"Almost six years."
"You are no longer a student, then. A scholar."
"There is no great distinction between the two."
"I suppose not," the goblin agreed, "but it means you are no shiny-faced schoolboy. You are beyond simple student pranks."
"I think I am," said Cornwall, "but I don't quite see your point…»
"The point is that Oswald saw you steal it and yet he let you go. Could he have known what you stole?"
"I would rather doubt it. I didn't know what it was myself until I saw it. I wasn't looking for it. I didn't even know that it existed. I noticed when I got the book down that there was something rather strange about the binding on the back cover. It seemed too thick. It gave beneath one's fingers, as if something might be hidden there, between the binding and the board."
"If it was so noticeable," asked the goblin, "how is it that no one else had found it? How about another chunk of cheese?"
Cornwall cut another slice of cheese and gave it to him. "I think there is an easy answer to your question. I imagine I may have been the first one in a century or more who had taken down that book."
"An obscure tome," said the goblin. 'There are many such. Would you mind telling me what it was?"
"An old traveler's tale," said Cornwall. "Written many years ago, several hundred years ago. In very ancient script. Some monk of long ago made it a thing of beauty when he copied it, with intricate and colorful initial letters and pretty conceits in the margins. But if you ask me, it was a waste of time. By and large, it is a pack of lies."

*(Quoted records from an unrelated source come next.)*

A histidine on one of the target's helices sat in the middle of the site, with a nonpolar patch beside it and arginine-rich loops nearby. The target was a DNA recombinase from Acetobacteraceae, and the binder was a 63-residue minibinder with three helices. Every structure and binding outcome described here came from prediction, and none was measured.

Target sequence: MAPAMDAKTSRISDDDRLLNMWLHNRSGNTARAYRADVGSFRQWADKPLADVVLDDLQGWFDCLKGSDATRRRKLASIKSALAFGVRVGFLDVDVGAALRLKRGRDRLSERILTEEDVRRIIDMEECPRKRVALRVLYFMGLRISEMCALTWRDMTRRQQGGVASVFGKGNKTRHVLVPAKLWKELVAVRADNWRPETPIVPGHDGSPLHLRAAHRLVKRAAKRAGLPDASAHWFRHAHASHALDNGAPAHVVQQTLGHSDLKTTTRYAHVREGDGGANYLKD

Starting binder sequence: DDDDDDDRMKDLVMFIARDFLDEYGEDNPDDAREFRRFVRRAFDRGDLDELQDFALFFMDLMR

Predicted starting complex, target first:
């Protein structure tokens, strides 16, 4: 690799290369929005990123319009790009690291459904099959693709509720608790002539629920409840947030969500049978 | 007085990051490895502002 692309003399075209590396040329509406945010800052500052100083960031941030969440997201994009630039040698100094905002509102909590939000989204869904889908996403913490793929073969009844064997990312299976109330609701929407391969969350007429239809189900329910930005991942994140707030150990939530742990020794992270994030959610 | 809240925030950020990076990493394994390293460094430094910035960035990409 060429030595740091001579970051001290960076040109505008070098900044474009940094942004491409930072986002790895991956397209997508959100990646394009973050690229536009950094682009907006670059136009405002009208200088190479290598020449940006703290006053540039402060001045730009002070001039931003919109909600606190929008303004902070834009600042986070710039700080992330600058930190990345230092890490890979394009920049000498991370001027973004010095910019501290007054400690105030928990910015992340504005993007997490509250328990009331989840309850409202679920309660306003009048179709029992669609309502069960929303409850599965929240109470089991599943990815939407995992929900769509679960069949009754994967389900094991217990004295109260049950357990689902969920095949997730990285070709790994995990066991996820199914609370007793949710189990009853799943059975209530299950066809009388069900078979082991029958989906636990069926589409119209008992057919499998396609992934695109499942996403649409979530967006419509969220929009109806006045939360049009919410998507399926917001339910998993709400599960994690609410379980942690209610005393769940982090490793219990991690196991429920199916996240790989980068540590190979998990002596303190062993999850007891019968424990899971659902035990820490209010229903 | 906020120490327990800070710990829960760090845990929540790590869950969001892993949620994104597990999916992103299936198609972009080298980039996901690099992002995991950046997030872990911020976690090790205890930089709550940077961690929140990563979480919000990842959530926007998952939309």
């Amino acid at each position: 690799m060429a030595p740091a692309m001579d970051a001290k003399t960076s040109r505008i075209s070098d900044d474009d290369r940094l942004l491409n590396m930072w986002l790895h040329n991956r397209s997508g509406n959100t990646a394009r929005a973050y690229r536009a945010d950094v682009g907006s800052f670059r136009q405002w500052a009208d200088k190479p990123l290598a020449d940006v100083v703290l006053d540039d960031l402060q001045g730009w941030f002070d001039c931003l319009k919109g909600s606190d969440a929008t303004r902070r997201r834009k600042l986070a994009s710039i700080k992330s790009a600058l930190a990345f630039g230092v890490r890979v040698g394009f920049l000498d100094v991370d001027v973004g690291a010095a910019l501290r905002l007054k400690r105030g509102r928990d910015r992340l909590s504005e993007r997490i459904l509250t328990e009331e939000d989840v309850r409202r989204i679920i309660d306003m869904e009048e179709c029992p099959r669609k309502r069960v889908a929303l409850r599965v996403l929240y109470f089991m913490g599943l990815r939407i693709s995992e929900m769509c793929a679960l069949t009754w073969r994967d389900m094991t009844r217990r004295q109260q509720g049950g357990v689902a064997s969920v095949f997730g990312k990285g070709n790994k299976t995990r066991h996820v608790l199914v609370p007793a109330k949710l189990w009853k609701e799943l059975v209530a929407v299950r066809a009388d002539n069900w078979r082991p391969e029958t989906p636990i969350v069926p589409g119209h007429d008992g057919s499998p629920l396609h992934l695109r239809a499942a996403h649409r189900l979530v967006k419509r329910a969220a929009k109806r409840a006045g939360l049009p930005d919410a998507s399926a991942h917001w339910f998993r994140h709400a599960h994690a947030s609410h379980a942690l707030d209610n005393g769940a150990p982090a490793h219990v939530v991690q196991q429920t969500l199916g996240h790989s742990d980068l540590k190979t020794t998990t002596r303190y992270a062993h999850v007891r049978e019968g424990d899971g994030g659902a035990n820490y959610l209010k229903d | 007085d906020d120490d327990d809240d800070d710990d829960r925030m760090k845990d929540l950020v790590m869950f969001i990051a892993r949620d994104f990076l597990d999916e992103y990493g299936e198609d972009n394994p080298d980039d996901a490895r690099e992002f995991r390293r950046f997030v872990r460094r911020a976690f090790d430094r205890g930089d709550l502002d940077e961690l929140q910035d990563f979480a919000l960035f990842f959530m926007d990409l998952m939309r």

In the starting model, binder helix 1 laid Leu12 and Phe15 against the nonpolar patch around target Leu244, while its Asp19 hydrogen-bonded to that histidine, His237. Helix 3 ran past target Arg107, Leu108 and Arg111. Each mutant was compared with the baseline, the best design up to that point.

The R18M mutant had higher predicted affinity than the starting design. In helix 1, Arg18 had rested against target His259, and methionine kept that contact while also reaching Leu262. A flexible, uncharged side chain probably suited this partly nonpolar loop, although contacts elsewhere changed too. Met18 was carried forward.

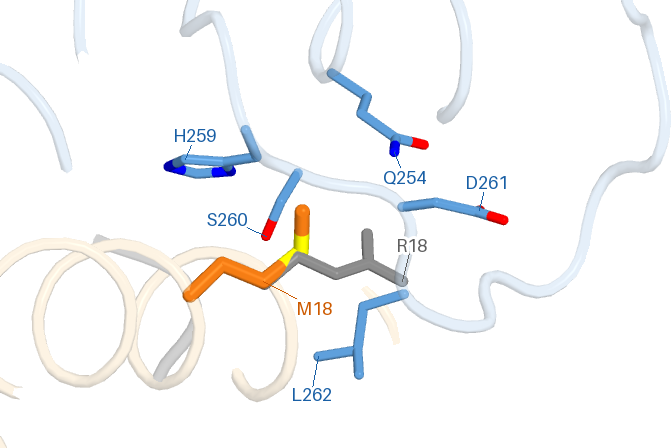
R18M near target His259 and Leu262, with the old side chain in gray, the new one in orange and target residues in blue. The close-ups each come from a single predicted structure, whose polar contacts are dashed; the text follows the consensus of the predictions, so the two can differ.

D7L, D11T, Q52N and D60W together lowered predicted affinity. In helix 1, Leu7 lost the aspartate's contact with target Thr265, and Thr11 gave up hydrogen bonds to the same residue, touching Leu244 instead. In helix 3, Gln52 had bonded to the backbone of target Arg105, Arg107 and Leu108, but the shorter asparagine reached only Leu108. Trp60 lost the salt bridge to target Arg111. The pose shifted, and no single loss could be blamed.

"Then why did you go looking for it?"
"Sometimes from many falsehoods one may garner certain truths. I was looking for the mention of one specific thing."
"And you found it?"
"Not in the book," said Cornwall. "In the hidden manuscript. I'm inclined to think the book is the original copy of the tale. Perhaps the only one. It is not the sort of thing that would have been copied extensively. The old monk in the scriptorium probably worked from the traveler's own writings, copying it in style, making it a splendid book that one might be rightly proud of."